(PROBLEM DESCRIPTION): Each line of the material below is to be written out exactly. Leave out any picture.

(INPUT FOR THIS TASK):
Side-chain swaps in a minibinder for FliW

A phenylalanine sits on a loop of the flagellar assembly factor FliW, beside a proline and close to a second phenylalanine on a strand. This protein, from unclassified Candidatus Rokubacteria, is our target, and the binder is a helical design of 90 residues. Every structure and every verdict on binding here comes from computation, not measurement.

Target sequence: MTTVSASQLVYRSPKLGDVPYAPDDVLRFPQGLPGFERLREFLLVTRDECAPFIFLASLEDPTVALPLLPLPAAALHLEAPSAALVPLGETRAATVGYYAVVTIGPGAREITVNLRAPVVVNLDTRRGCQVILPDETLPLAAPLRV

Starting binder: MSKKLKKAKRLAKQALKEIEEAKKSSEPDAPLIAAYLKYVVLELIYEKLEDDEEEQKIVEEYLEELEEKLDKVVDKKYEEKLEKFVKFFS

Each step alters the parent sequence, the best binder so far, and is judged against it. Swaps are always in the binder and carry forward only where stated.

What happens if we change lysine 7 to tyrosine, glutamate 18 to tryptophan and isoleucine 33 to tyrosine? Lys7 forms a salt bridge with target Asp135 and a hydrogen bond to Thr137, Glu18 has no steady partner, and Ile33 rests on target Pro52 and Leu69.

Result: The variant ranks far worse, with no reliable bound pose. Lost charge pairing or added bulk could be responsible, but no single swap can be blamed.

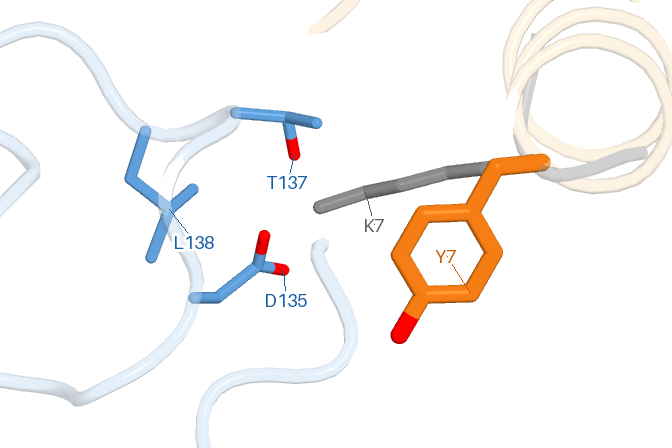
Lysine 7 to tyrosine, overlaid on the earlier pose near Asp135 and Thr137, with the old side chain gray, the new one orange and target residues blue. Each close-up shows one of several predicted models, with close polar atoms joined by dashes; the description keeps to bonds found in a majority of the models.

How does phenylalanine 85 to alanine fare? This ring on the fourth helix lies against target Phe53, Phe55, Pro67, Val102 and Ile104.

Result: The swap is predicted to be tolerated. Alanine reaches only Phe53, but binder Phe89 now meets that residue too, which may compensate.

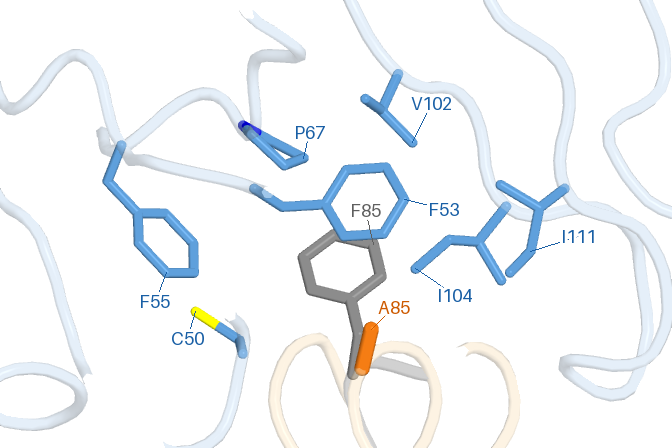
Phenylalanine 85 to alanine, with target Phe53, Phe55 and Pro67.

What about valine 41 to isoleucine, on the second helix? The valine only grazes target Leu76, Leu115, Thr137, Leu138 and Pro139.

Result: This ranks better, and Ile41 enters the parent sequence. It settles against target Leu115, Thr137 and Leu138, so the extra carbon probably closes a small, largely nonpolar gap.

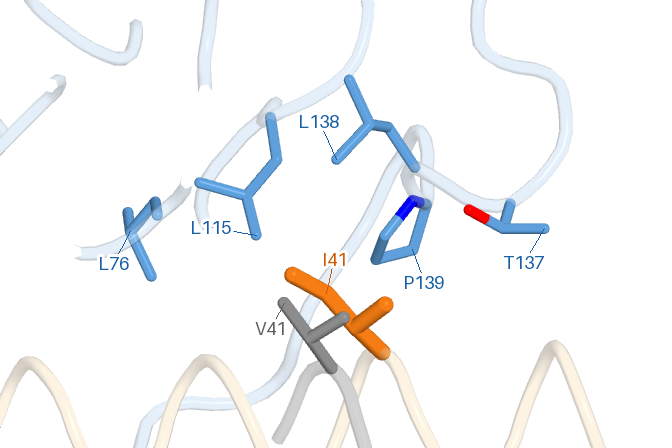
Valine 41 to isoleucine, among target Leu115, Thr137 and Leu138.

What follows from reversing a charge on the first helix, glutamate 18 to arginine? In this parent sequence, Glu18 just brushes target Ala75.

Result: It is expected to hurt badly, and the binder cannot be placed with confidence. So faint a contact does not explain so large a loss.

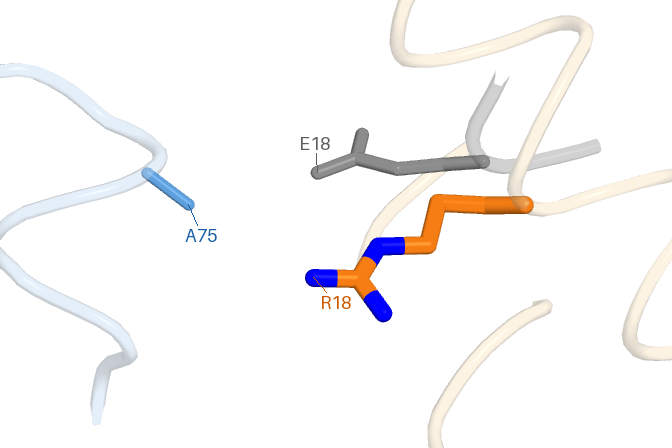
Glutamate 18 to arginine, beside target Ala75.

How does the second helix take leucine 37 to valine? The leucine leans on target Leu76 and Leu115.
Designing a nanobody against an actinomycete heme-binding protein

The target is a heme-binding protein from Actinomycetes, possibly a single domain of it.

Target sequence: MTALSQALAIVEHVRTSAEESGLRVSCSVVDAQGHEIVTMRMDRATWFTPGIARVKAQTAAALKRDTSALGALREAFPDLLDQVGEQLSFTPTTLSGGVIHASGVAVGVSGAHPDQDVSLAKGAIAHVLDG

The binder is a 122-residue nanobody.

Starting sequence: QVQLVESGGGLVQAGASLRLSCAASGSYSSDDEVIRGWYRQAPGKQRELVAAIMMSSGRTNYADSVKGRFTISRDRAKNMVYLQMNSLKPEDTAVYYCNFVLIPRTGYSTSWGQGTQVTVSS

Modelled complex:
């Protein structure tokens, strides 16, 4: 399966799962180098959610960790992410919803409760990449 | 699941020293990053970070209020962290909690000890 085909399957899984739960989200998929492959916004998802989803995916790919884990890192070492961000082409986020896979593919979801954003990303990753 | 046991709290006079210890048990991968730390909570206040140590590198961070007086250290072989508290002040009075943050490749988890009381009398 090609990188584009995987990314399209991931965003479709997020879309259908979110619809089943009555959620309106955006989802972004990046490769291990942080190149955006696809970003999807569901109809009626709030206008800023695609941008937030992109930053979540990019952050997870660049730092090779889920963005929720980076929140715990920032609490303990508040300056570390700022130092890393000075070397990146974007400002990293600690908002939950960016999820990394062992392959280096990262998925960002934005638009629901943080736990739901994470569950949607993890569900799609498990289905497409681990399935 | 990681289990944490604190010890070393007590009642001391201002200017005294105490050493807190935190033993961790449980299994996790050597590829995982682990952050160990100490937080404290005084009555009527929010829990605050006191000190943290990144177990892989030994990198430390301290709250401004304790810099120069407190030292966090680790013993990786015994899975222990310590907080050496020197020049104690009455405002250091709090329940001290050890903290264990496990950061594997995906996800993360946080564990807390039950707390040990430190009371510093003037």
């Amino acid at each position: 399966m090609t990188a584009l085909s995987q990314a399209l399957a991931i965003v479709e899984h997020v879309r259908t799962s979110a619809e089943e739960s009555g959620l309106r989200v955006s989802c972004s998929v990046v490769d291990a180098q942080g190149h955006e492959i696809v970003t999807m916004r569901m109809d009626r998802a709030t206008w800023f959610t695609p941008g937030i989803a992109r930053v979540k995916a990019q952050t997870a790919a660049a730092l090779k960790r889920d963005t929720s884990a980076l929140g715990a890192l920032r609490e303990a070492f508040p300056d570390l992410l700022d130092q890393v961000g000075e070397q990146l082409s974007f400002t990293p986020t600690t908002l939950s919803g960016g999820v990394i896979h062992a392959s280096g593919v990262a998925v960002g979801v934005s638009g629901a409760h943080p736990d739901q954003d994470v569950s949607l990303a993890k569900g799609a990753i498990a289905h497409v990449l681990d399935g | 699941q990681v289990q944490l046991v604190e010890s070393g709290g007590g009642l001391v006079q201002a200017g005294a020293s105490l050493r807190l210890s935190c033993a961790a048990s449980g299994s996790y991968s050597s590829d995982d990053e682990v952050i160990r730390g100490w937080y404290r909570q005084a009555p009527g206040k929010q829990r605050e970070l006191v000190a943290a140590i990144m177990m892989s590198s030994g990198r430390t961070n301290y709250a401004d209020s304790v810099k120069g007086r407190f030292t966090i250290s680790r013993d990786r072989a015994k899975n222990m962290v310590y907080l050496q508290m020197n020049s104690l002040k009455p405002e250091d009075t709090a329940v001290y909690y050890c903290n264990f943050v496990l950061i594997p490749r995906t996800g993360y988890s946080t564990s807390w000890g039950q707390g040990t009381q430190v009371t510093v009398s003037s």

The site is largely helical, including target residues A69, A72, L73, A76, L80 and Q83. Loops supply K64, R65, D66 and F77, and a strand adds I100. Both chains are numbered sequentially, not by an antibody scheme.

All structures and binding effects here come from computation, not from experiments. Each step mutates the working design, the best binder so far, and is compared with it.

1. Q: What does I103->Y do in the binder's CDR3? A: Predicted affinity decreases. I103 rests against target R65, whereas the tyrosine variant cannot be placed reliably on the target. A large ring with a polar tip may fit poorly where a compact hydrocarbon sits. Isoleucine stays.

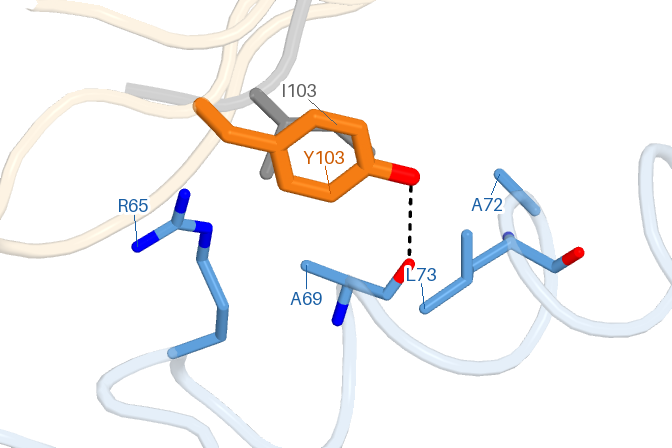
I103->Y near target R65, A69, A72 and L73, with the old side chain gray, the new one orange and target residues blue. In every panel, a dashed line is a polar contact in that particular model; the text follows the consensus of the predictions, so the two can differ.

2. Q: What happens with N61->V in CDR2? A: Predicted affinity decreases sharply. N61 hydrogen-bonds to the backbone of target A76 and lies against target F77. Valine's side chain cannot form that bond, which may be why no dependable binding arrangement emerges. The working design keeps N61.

(WRITTEN ANSWER):
Side-chain swaps in a minibinder for FliW

A phenylalanine sits on a loop of the flagellar assembly factor FliW, beside a proline and close to a second phenylalanine on a strand. This protein, from unclassified Candidatus Rokubacteria, is our target, and the binder is a helical design of 90 residues. Every structure and every verdict on binding here comes from computation, not measurement.

Target sequence: MTTVSASQLVYRSPKLGDVPYAPDDVLRFPQGLPGFERLREFLLVTRDECAPFIFLASLEDPTVALPLLPLPAAALHLEAPSAALVPLGETRAATVGYYAVVTIGPGAREITVNLRAPVVVNLDTRRGCQVILPDETLPLAAPLRV

Starting binder: MSKKLKKAKRLAKQALKEIEEAKKSSEPDAPLIAAYLKYVVLELIYEKLEDDEEEQKIVEEYLEELEEKLDKVVDKKYEEKLEKFVKFFS

Each step alters the parent sequence, the best binder so far, and is judged against it. Swaps are always in the binder and carry forward only where stated.

What happens if we change lysine 7 to tyrosine, glutamate 18 to tryptophan and isoleucine 33 to tyrosine? Lys7 forms a salt bridge with target Asp135 and a hydrogen bond to Thr137, Glu18 has no steady partner, and Ile33 rests on target Pro52 and Leu69.

Result: The variant ranks far worse, with no reliable bound pose. Lost charge pairing or added bulk could be responsible, but no single swap can be blamed.

Lysine 7 to tyrosine, overlaid on the earlier pose near Asp135 and Thr137, with the old side chain gray, the new one orange and target residues blue. Each close-up shows one of several predicted models, with close polar atoms joined by dashes; the description keeps to bonds found in a majority of the models.

How does phenylalanine 85 to alanine fare? This ring on the fourth helix lies against target Phe53, Phe55, Pro67, Val102 and Ile104.

Result: The swap is predicted to be tolerated. Alanine reaches only Phe53, but binder Phe89 now meets that residue too, which may compensate.

Phenylalanine 85 to alanine, with target Phe53, Phe55 and Pro67.

What about valine 41 to isoleucine, on the second helix? The valine only grazes target Leu76, Leu115, Thr137, Leu138 and Pro139.

Result: This ranks better, and Ile41 enters the parent sequence. It settles against target Leu115, Thr137 and Leu138, so the extra carbon probably closes a small, largely nonpolar gap.

Valine 41 to isoleucine, among target Leu115, Thr137 and Leu138.

What follows from reversing a charge on the first helix, glutamate 18 to arginine? In this parent sequence, Glu18 just brushes target Ala75.

Result: It is expected to hurt badly, and the binder cannot be placed with confidence. So faint a contact does not explain so large a loss.

Glutamate 18 to arginine, beside target Ala75.

How does the second helix take leucine 37 to valine? The leucine leans on target Leu76 and Leu115.
Designing a nanobody against an actinomycete heme-binding protein

The target is a heme-binding protein from Actinomycetes, possibly a single domain of it.

Target sequence: MTALSQALAIVEHVRTSAEESGLRVSCSVVDAQGHEIVTMRMDRATWFTPGIARVKAQTAAALKRDTSALGALREAFPDLLDQVGEQLSFTPTTLSGGVIHASGVAVGVSGAHPDQDVSLAKGAIAHVLDG

The binder is a 122-residue nanobody.

Starting sequence: QVQLVESGGGLVQAGASLRLSCAASGSYSSDDEVIRGWYRQAPGKQRELVAAIMMSSGRTNYADSVKGRFTISRDRAKNMVYLQMNSLKPEDTAVYYCNFVLIPRTGYSTSWGQGTQVTVSS

Modelled complex:
């Protein structure tokens, strides 16, 4: 399966799962180098959610960790992410919803409760990449 | 699941020293990053970070209020962290909690000890 085909399957899984739960989200998929492959916004998802989803995916790919884990890192070492961000082409986020896979593919979801954003990303990753 | 046991709290006079210890048990991968730390909570206040140590590198961070007086250290072989508290002040009075943050490749988890009381009398 090609990188584009995987990314399209991931965003479709997020879309259908979110619809089943009555959620309106955006989802972004990046490769291990942080190149955006696809970003999807569901109809009626709030206008800023695609941008937030992109930053979540990019952050997870660049730092090779889920963005929720980076929140715990920032609490303990508040300056570390700022130092890393000075070397990146974007400002990293600690908002939950960016999820990394062992392959280096990262998925960002934005638009629901943080736990739901994470569950949607993890569900799609498990289905497409681990399935 | 990681289990944490604190010890070393007590009642001391201002200017005294105490050493807190935190033993961790449980299994996790050597590829995982682990952050160990100490937080404290005084009555009527929010829990605050006191000190943290990144177990892989030994990198430390301290709250401004304790810099120069407190030292966090680790013993990786015994899975222990310590907080050496020197020049104690009455405002250091709090329940001290050890903290264990496990950061594997995906996800993360946080564990807390039950707390040990430190009371510093003037």
């Amino acid at each position: 399966m090609t990188a584009l085909s995987q990314a399209l399957a991931i965003v479709e899984h997020v879309r259908t799962s979110a619809e089943e739960s009555g959620l309106r989200v955006s989802c972004s998929v990046v490769d291990a180098q942080g190149h955006e492959i696809v970003t999807m916004r569901m109809d009626r998802a709030t206008w800023f959610t695609p941008g937030i989803a992109r930053v979540k995916a990019q952050t997870a790919a660049a730092l090779k960790r889920d963005t929720s884990a980076l929140g715990a890192l920032r609490e303990a070492f508040p300056d570390l992410l700022d130092q890393v961000g000075e070397q990146l082409s974007f400002t990293p986020t600690t908002l939950s919803g960016g999820v990394i896979h062992a392959s280096g593919v990262a998925v960002g979801v934005s638009g629901a409760h943080p736990d739901q954003d994470v569950s949607l990303a993890k569900g799609a990753i498990a289905h497409v990449l681990d399935g | 699941q990681v289990q944490l046991v604190e010890s070393g709290g007590g009642l001391v006079q201002a200017g005294a020293s105490l050493r807190l210890s935190c033993a961790a048990s449980g299994s996790y991968s050597s590829d995982d990053e682990v952050i160990r730390g100490w937080y404290r909570q005084a009555p009527g206040k929010q829990r605050e970070l006191v000190a943290a140590i990144m177990m892989s590198s030994g990198r430390t961070n301290y709250a401004d209020s304790v810099k120069g007086r407190f030292t966090i250290s680790r013993d990786r072989a015994k899975n222990m962290v310590y907080l050496q508290m020197n020049s104690l002040k009455p405002e250091d009075t709090a329940v001290y909690y050890c903290n264990f943050v496990l950061i594997p490749r995906t996800g993360y988890s946080t564990s807390w000890g039950q707390g040990t009381q430190v009371t510093v009398s003037s």

The site is largely helical, including target residues A69, A72, L73, A76, L80 and Q83. Loops supply K64, R65, D66 and F77, and a strand adds I100. Both chains are numbered sequentially, not by an antibody scheme.

All structures and binding effects here come from computation, not from experiments. Each step mutates the working design, the best binder so far, and is compared with it.

1. Q: What does I103->Y do in the binder's CDR3? A: Predicted affinity decreases. I103 rests against target R65, whereas the tyrosine variant cannot be placed reliably on the target. A large ring with a polar tip may fit poorly where a compact hydrocarbon sits. Isoleucine stays.

I103->Y near target R65, A69, A72 and L73, with the old side chain gray, the new one orange and target residues blue. In every panel, a dashed line is a polar contact in that particular model; the text follows the consensus of the predictions, so the two can differ.

2. Q: What happens with N61->V in CDR2? A: Predicted affinity decreases sharply. N61 hydrogen-bonds to the backbone of target A76 and lies against target F77. Valine's side chain cannot form that bond, which may be why no dependable binding arrangement emerges. The working design keeps N61.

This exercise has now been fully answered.